**Instructions to follow**
Each line in the material below, starting at the one with "VL W94H beside target H29." and ending at the one with "VL Y50Q with target A33, D36 and R37.", is to be reproduced exactly; no picture is to be copied.

===============

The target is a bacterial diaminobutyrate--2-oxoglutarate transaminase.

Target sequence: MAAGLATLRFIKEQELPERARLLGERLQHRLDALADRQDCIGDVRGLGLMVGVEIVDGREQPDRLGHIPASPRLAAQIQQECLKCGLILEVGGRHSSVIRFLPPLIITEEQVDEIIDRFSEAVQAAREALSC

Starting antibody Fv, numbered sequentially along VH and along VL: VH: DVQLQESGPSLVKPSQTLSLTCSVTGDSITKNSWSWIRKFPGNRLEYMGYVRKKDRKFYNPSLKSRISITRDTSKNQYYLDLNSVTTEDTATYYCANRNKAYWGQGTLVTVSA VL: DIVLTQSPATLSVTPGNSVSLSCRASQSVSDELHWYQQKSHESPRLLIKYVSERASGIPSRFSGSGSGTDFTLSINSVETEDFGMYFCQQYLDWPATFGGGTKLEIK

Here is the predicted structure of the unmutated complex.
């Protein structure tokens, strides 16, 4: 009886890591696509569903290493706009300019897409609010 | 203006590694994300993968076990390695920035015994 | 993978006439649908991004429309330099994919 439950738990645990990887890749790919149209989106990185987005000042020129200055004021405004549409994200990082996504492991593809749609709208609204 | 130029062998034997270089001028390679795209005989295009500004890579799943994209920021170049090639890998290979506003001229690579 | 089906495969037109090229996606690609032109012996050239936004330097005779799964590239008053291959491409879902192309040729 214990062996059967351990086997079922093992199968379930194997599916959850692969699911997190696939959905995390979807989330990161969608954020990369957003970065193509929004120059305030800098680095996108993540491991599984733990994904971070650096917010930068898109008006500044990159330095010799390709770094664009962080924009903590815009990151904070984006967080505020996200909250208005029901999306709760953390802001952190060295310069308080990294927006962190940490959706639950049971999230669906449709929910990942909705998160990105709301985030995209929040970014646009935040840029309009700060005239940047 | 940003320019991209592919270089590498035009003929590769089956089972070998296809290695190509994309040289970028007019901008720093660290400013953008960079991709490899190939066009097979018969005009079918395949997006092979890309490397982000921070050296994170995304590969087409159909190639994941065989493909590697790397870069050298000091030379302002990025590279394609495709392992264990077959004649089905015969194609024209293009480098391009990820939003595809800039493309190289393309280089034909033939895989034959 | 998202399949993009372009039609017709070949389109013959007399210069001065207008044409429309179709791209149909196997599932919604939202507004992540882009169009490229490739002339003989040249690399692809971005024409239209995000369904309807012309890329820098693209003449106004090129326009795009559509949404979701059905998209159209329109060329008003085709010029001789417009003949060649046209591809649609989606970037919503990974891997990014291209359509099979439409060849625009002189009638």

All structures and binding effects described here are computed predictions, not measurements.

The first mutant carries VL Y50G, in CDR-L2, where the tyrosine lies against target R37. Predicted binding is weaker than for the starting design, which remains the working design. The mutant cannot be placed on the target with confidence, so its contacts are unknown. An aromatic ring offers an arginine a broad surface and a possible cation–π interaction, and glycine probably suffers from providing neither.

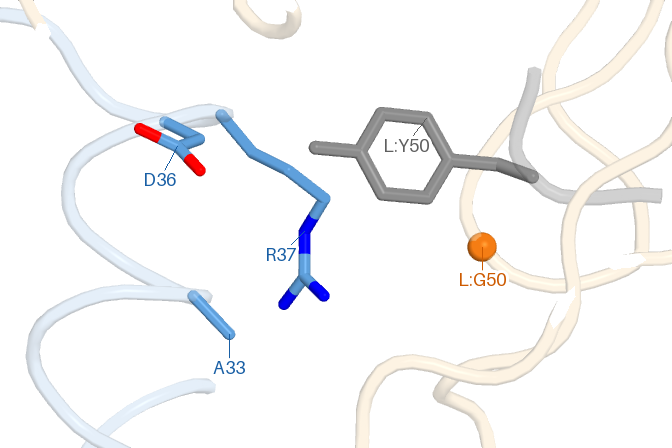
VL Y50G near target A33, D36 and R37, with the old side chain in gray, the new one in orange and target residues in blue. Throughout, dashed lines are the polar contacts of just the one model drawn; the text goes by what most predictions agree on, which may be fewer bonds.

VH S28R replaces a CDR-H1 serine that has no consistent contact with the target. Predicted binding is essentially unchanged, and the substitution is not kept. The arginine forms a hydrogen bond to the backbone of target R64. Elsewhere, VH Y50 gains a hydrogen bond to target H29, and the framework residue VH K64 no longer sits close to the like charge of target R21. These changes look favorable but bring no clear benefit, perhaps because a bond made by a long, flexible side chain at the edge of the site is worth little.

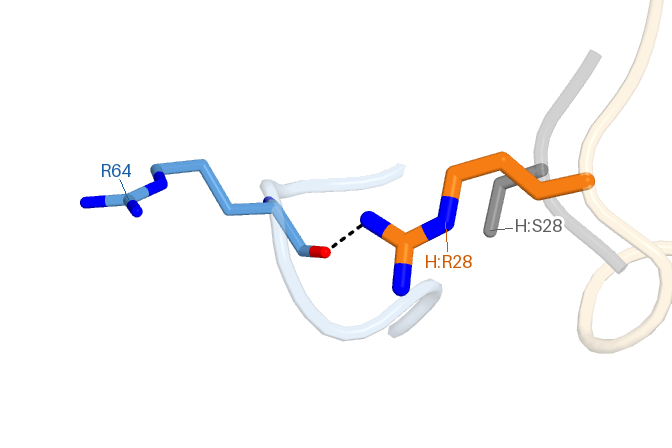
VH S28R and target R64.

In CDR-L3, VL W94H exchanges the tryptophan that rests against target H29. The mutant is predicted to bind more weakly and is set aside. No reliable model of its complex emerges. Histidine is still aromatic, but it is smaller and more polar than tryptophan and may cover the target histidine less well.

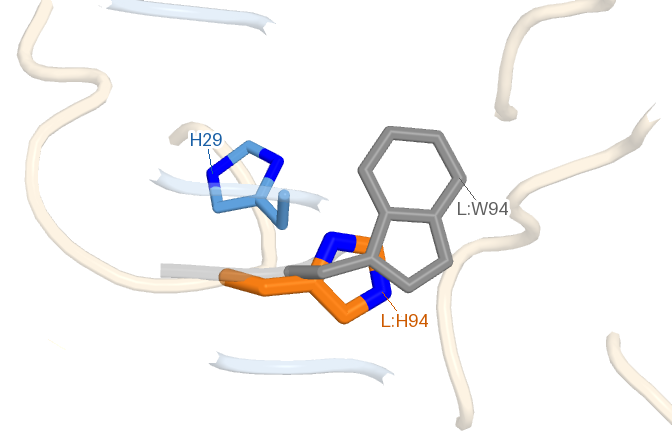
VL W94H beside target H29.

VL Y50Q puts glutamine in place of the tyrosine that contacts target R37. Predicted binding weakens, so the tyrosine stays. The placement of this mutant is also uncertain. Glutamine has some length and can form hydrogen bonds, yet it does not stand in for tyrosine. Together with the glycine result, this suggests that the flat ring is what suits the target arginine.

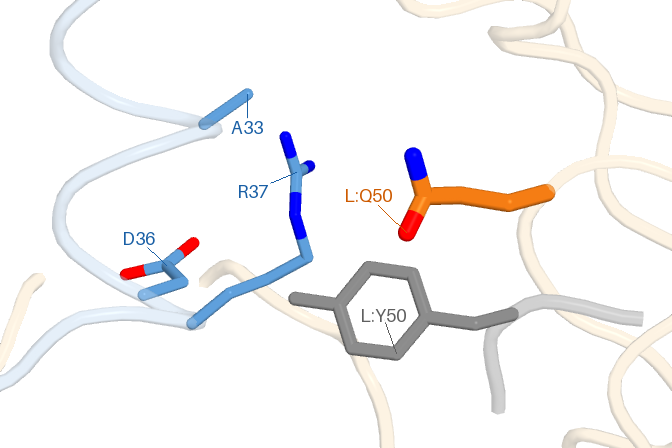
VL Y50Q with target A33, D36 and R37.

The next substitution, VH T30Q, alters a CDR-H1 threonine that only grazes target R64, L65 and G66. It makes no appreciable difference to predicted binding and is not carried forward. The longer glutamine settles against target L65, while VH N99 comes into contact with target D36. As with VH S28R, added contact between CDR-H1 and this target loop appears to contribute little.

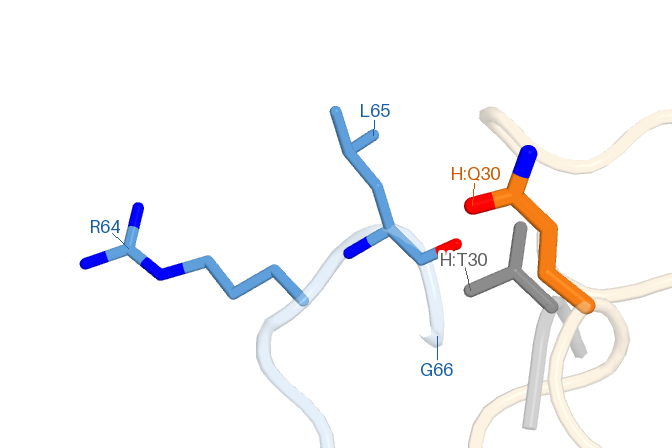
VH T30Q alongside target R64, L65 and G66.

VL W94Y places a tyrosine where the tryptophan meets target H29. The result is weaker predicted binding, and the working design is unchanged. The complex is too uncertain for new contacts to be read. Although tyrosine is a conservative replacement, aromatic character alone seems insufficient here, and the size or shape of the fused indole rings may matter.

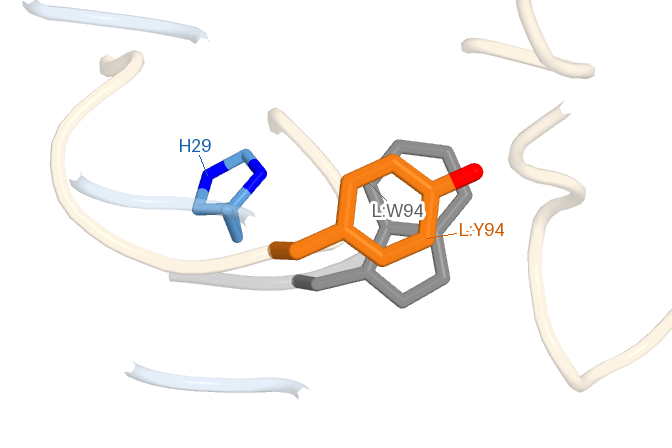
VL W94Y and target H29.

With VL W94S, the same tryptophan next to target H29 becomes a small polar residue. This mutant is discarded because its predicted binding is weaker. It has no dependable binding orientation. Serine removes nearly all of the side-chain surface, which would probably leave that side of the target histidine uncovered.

===============

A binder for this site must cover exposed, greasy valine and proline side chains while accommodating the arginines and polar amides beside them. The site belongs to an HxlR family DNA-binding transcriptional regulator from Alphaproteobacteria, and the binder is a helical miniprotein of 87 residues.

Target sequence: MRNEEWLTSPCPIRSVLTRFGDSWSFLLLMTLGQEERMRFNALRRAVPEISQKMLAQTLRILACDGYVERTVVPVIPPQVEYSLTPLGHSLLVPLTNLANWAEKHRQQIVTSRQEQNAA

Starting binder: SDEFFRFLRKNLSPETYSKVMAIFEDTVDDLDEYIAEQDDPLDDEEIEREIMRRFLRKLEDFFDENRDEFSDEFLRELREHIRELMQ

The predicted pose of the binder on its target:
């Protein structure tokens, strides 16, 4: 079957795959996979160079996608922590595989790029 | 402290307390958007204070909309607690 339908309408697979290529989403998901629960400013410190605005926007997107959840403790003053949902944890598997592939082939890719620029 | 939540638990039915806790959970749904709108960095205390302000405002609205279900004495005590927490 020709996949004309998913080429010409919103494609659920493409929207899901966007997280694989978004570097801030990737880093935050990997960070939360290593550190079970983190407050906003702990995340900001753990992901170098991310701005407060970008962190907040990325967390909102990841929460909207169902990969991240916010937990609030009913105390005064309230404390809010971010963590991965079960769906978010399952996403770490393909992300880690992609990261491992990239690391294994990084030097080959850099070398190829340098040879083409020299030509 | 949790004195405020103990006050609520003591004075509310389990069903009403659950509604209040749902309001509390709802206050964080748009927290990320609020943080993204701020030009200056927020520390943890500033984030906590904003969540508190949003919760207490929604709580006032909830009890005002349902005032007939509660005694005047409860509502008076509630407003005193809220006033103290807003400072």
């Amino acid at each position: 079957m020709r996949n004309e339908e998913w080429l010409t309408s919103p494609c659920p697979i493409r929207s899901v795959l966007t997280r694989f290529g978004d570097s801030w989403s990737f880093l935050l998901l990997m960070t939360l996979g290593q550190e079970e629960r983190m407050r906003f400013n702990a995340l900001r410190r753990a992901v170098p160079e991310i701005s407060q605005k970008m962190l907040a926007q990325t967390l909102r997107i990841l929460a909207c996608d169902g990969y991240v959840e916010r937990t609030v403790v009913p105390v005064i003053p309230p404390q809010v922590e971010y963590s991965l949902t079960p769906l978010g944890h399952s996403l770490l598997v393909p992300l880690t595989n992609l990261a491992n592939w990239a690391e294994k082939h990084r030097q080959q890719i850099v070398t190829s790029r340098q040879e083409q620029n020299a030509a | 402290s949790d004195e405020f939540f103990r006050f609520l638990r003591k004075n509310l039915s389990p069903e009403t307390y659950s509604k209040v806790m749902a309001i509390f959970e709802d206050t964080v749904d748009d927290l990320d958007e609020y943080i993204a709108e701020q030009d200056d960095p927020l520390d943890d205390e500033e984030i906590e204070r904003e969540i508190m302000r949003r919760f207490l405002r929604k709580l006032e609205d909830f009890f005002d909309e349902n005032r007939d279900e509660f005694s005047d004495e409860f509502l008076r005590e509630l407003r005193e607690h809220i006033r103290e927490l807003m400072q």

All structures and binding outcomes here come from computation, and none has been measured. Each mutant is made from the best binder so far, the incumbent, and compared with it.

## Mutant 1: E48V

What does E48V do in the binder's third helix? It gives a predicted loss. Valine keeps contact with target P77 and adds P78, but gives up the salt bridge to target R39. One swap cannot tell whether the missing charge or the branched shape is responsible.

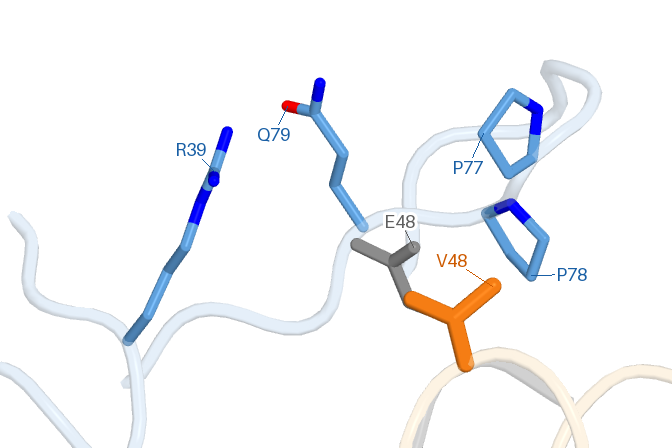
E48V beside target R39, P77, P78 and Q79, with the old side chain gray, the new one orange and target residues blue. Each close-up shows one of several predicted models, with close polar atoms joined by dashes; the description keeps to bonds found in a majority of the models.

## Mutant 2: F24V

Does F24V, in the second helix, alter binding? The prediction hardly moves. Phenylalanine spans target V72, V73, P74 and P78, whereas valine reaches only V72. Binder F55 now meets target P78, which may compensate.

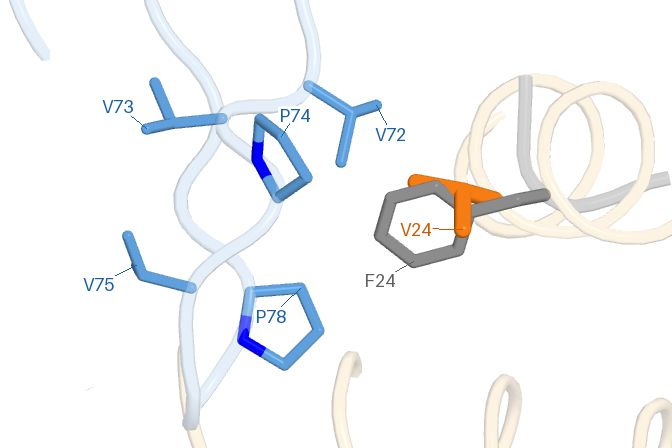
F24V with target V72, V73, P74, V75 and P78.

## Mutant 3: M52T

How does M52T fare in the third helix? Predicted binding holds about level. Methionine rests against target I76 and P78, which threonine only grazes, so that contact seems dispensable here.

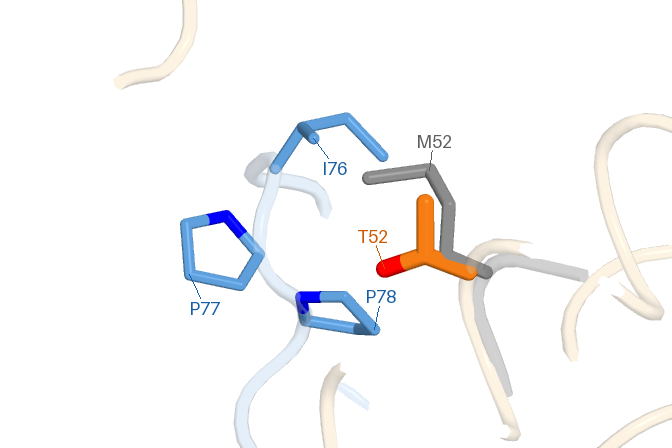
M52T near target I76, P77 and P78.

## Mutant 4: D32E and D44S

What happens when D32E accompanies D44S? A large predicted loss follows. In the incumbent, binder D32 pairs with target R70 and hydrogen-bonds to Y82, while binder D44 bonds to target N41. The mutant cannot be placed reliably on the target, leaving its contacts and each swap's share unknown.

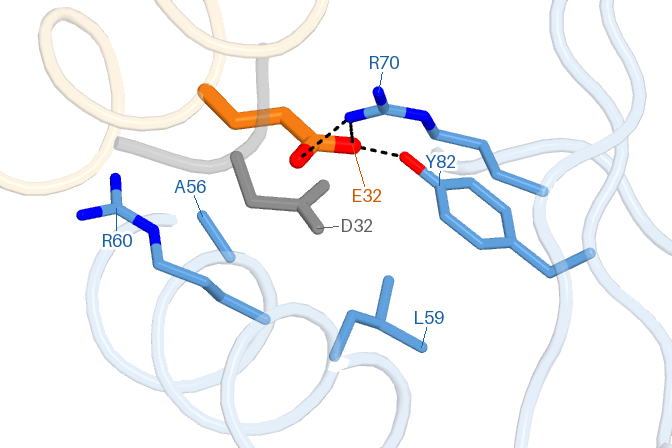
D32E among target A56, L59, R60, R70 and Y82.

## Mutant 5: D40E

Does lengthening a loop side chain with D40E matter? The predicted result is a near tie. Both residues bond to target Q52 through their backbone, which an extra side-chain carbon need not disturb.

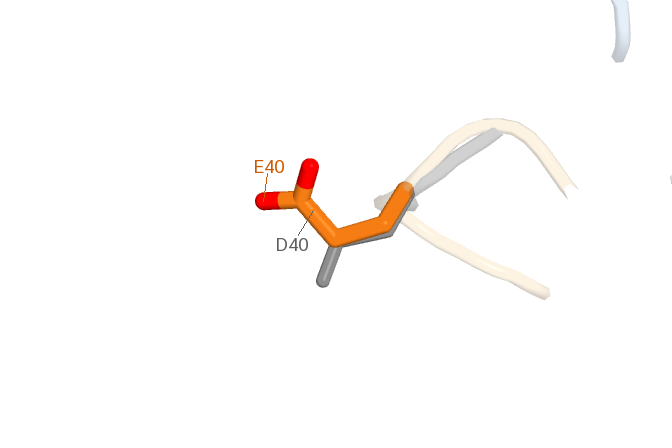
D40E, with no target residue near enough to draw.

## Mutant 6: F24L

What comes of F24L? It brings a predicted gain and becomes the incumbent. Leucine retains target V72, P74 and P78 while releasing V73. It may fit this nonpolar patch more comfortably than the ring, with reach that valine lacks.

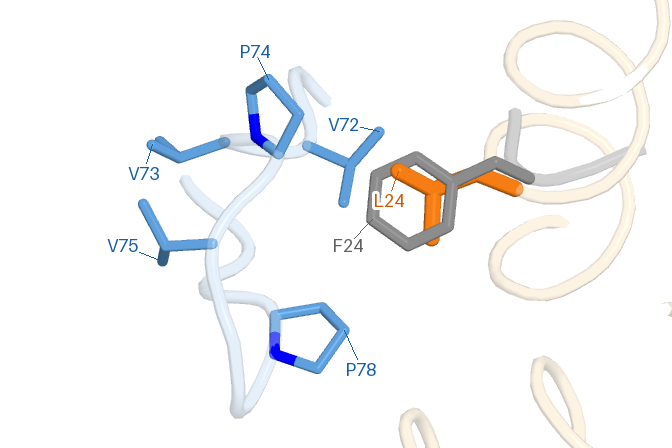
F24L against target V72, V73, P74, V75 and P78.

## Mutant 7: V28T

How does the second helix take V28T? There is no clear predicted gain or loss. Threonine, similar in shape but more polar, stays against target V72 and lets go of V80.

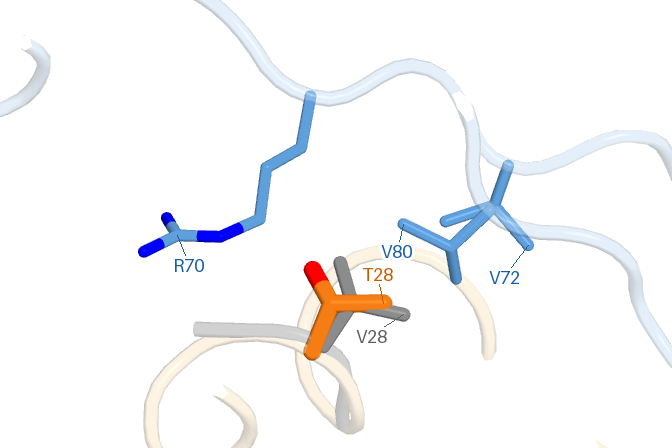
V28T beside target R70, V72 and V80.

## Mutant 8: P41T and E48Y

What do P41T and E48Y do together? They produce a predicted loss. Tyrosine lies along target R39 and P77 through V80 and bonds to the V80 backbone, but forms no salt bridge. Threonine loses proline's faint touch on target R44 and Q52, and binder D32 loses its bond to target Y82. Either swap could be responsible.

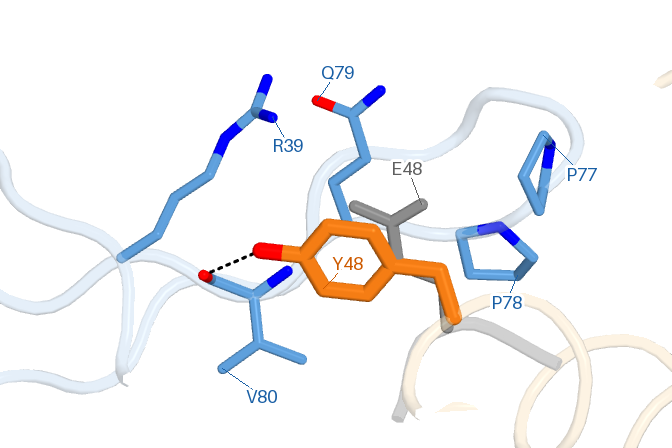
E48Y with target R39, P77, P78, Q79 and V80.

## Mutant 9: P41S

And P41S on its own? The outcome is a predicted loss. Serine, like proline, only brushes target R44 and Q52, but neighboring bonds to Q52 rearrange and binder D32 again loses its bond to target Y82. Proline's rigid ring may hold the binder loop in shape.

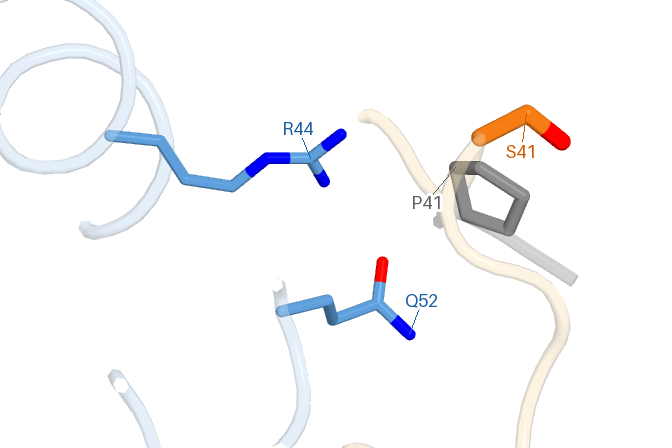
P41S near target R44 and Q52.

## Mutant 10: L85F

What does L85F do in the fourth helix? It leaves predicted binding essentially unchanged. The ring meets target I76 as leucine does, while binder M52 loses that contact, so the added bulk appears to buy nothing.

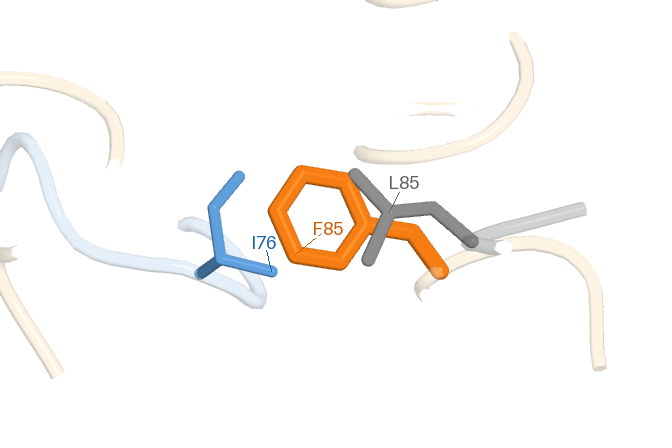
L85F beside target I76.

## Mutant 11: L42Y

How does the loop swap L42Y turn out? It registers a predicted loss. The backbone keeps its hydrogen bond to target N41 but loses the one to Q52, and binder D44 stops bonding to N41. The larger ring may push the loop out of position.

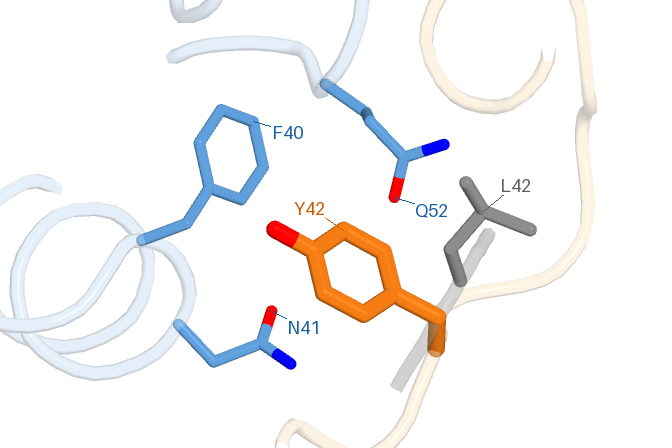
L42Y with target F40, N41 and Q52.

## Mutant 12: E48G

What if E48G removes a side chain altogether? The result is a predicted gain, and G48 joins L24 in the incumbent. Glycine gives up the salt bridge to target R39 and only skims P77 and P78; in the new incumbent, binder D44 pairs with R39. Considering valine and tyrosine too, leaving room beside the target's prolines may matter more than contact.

===============

**Answer to this task**
VL W94H beside target H29.

VL Y50Q puts glutamine in place of the tyrosine that contacts target R37. Predicted binding weakens, so the tyrosine stays. The placement of this mutant is also uncertain. Glutamine has some length and can form hydrogen bonds, yet it does not stand in for tyrosine. Together with the glycine result, this suggests that the flat ring is what suits the target arginine.

VL Y50Q with target A33, D36 and R37.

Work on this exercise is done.